Toronto writer/blogger Chris Bateman recently publicized a beautiful white-on-black map of all Toronto traffic lights, which was created by our very own Master of Spatial Analysis (MSA) student William Davis. Chris’ brief yet insightful post on blogTO can be found at Inspired by William’s idea and the creative map designs by several MSA students in my cartography course in the fall semester, I thought I’d give the traffic lights map a try. Another trigger for my experiment was a comment from blogTO reader “Red Menace” about the traffic lights, complaining that “Most of them are red too.” Here is how I proceeded:

  1. Visit the City of Toronto’s open data catalogue, click on “GET THE DATA”, and find “Traffic Signals Tabular”. I would love to provide a direct link, but they changed URLs to include some lengthy session IDs, which I cannot post here – currently, still works as an entry point.
  2. Download “All traffic signals – CSV”, “Traffic signals with APS – CSV”, and “Pedestrian crossovers – CSV”. According to the readme file, APS refers to “active traffic signal enabled with sound (Accessible Pedestrian Signals)”. CSV is a tabular file format (Comma-Separated Values).
  3. Start the open-source geographic information system QGIS 2.2. In the Layer menu, use “Add Delimited Text Layer…” to open each of the three CSV files, discarding the first line and assigning the Longitude and Latitude fields to the x and y coordinates respectively.
  4. Upon preliminary display, change the coordinate reference system of the QGIS project to UTM Zone 17N and display all traffic signals as red dots, pedestrian crossovers as yellow dots, and sound-enabled signals as green dots.
  5. In QGIS’ print composer, add new map, rotate by +18 degrees, set background to black, and fiddle with map extent and scale until everything fits. Then export as image, et voila!

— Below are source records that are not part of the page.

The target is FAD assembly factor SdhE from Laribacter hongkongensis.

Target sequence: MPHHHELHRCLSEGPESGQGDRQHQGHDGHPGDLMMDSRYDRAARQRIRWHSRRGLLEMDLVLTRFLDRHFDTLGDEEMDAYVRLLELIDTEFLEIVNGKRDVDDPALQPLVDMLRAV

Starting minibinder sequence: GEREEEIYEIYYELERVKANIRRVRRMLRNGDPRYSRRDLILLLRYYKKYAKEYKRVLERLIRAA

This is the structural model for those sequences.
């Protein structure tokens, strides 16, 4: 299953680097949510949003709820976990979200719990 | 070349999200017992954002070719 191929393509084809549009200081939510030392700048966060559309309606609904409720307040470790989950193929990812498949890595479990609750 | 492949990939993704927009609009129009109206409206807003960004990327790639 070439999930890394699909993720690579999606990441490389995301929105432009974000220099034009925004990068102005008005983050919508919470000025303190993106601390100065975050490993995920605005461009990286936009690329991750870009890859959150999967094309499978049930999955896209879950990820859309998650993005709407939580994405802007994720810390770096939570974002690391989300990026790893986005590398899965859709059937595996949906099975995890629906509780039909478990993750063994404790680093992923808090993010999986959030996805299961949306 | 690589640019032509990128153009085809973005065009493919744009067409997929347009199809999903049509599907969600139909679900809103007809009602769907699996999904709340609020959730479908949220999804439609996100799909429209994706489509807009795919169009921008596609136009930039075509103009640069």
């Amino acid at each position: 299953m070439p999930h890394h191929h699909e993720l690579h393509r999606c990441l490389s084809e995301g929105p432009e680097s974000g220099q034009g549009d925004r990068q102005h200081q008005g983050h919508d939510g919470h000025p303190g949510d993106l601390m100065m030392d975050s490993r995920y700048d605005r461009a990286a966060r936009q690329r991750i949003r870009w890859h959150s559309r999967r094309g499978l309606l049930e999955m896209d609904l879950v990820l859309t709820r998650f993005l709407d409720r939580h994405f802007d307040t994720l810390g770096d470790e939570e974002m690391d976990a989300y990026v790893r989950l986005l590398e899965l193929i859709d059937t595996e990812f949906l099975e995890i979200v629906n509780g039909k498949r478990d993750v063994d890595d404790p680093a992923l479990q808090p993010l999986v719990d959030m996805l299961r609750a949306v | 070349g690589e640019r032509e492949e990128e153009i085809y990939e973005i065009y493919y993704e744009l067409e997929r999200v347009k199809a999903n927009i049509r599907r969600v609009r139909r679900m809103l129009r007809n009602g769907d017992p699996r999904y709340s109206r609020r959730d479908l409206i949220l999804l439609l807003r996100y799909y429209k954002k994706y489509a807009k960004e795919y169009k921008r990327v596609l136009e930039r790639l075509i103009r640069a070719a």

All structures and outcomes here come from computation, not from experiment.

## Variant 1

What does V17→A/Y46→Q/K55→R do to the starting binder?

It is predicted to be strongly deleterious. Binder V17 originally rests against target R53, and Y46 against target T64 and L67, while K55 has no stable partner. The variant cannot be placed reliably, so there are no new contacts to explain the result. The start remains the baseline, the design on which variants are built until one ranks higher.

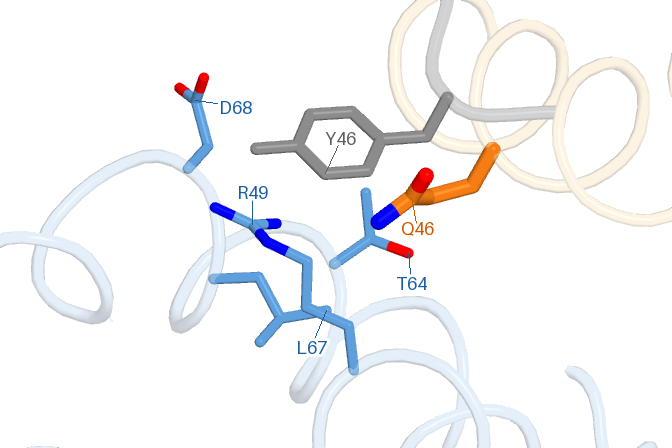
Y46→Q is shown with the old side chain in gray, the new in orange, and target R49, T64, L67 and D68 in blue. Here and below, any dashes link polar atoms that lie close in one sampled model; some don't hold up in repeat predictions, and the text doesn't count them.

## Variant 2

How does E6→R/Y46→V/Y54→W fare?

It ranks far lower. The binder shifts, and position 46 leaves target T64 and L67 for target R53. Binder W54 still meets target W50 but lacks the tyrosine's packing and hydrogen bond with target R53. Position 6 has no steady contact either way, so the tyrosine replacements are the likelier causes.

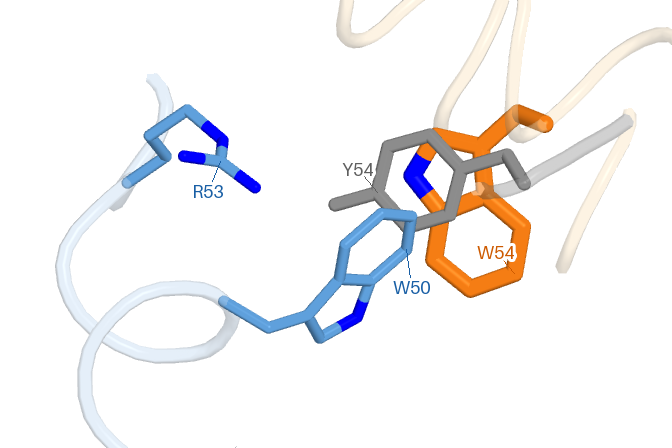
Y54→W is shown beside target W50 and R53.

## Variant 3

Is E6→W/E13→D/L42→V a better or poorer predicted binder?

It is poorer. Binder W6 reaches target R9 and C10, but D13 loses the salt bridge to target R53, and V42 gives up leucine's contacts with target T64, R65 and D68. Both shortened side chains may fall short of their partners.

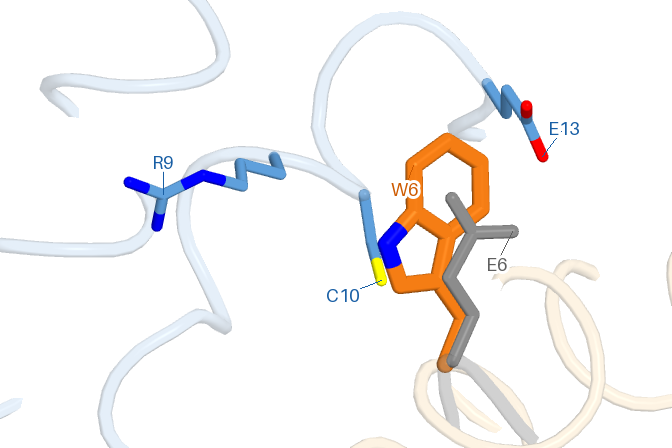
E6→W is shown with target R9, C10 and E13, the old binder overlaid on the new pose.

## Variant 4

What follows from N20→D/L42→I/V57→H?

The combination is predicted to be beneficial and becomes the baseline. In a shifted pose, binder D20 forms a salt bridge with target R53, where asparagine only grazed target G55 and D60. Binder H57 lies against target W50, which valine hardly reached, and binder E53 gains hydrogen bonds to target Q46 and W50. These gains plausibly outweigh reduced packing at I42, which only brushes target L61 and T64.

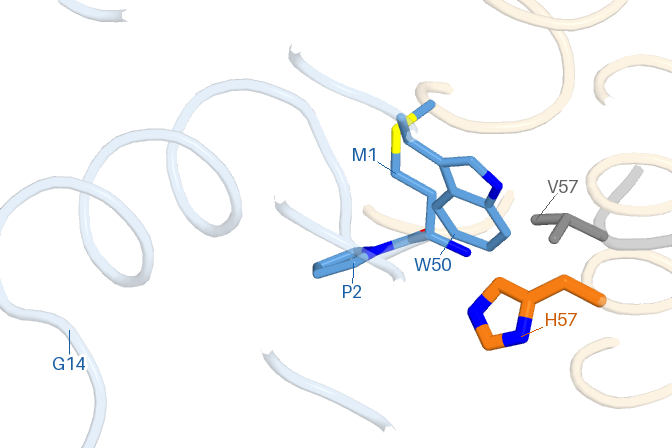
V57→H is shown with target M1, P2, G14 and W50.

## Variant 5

Click image to open larger version.
Contains information licensed under the Open Government Licence – Toronto. 

With red dots representing “normal” traffic lights, green dots overlaying those lights that are friendly to visually impaired pedestrians, and yellow dots showing the locations of mid-block crosswalks, my map focuses a bit more on conveying thematic information than on a fashionable graphic design. While I am afraid that design gurus (in particular our trend-setting students!) may sniff at it, I like to think of it as an “infomap” or “cartographic” (read: carto-graphic), analogous to the now ubiquitous “infographic”.

Update 10 April 2014: I want to share another version, in which I created a halo around the red and yellow dots by defining a semi-transparent, 1mm wide outline of the same colour.


Click image to open full version.
Contains information licensed under the Open Government Licence – Toronto.